UK fraud minister resigns over ‘dismal’ monitoring of Covid loans


Whitehall’s efficiency minister resigned on Monday after sharply criticizing the UK government’s ‘dismal record’ of cracking down on fraud under a flagship state-backed coronavirus business loan scheme .

Lord Theodore Agnew, who had served as Minister for Efficiency and Transformation in the Treasury and Cabinet since February 2020 and was responsible for anti-fraud efforts, has resigned in the House of Lords. He told his peers he was unable to defend the government’s record ‘given the dismal record we have demonstrated since I took this job almost two years ago’.

His resignation was greeted with rare applause as he left the hemicycle.

More than £47billion has been given to more than 1.1million small businesses under the Government’s Bounce Back Loan Scheme (BBLS), which aimed to rescue at-risk small businesses during the pandemic. The scheme was the largest component of Britain’s £77billion state-backed Covid-19 loan scheme.

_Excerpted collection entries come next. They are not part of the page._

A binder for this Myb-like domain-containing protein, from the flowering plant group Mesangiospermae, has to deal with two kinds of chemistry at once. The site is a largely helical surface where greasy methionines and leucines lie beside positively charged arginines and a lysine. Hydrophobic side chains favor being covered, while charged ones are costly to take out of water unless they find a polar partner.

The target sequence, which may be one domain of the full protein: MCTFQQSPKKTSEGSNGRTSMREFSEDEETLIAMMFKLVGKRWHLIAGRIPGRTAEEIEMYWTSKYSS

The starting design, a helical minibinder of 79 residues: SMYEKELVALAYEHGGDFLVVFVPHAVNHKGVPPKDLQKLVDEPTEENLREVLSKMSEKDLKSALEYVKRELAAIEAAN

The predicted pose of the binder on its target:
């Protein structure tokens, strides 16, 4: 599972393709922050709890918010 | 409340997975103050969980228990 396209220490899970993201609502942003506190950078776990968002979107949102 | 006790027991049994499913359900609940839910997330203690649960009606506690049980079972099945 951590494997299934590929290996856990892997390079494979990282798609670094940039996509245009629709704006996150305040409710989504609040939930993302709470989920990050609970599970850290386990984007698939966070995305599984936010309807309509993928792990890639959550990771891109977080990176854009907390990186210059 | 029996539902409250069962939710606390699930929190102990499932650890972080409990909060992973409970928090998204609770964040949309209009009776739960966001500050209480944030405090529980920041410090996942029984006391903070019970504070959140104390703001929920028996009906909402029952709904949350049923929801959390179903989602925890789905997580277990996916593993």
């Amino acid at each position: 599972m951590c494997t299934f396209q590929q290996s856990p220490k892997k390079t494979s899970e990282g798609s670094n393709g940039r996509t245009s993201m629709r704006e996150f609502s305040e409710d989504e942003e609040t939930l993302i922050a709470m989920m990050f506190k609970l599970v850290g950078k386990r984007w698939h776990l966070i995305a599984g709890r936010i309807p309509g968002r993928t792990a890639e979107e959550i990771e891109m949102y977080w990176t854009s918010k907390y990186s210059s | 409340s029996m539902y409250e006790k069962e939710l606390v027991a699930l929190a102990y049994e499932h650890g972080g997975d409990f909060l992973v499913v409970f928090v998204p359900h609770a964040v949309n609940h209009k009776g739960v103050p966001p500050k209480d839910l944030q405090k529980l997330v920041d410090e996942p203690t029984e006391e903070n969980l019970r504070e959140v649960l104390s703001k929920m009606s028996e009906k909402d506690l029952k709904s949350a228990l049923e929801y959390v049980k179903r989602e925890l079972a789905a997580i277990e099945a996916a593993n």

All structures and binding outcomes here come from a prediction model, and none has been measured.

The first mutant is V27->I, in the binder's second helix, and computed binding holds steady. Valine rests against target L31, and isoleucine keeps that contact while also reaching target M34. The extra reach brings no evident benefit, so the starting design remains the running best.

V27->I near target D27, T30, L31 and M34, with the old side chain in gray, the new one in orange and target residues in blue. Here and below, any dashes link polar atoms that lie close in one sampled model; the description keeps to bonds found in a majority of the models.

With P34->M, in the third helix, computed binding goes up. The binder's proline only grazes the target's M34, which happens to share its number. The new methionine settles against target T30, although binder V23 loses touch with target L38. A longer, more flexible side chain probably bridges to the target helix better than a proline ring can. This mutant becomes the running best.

Agnew, a former businessman and founder of private equity fund Somerton Capital, said the government, which had agreed to fully guarantee loans in the BBLS, had so far reimbursed the banks almost a billion pounds sterling for loans in default, with more than one quarter deemed fraudulent.

He criticized the Department for Business, Energy and Industrial Strategy (BEIS) and the British Business Bank, which administered the BBLS, describing their oversight as “nothing short of dismal”. He added that they were “helped well by the Treasury which appears to have no knowledge or interest in the consequences of the fraud on our economy or our society”.

Rachel Reeves, the shadow chancellor, said Agnew’s resignation was “a damning condemnation of the chancellor and the government’s failures to cheat”.

National Audit Office and BEIS estimated that up to £5 billion could be at risk from fraudsters exploiting the weak controls built into the BBLS.

Agnew said BEIS only employed two fraud managers at the start of the pandemic, “none of whom had fraud experience.” He alleged they refused to engage with the Cabinet Office fraud team.

In his resignation letter to Prime Minister Boris Johnson, Agnew denounced the “desperately insufficient” record in the fight against fraud. “It is certainly not for lack of trying, but the machinery of government has been almost impregnable to my endless exhortations,” he wrote.

Agnew insisted his resignation was “in no way related” to the other scandals plaguing the Johnson government. “Any prime minister in this country should have a reasonable expectation when he takes office that the levers of government will actually be tied to the delivery of services to our citizens,” he said.

Downing Street said: ‘We are grateful to Lord Agnew for his significant contribution to government.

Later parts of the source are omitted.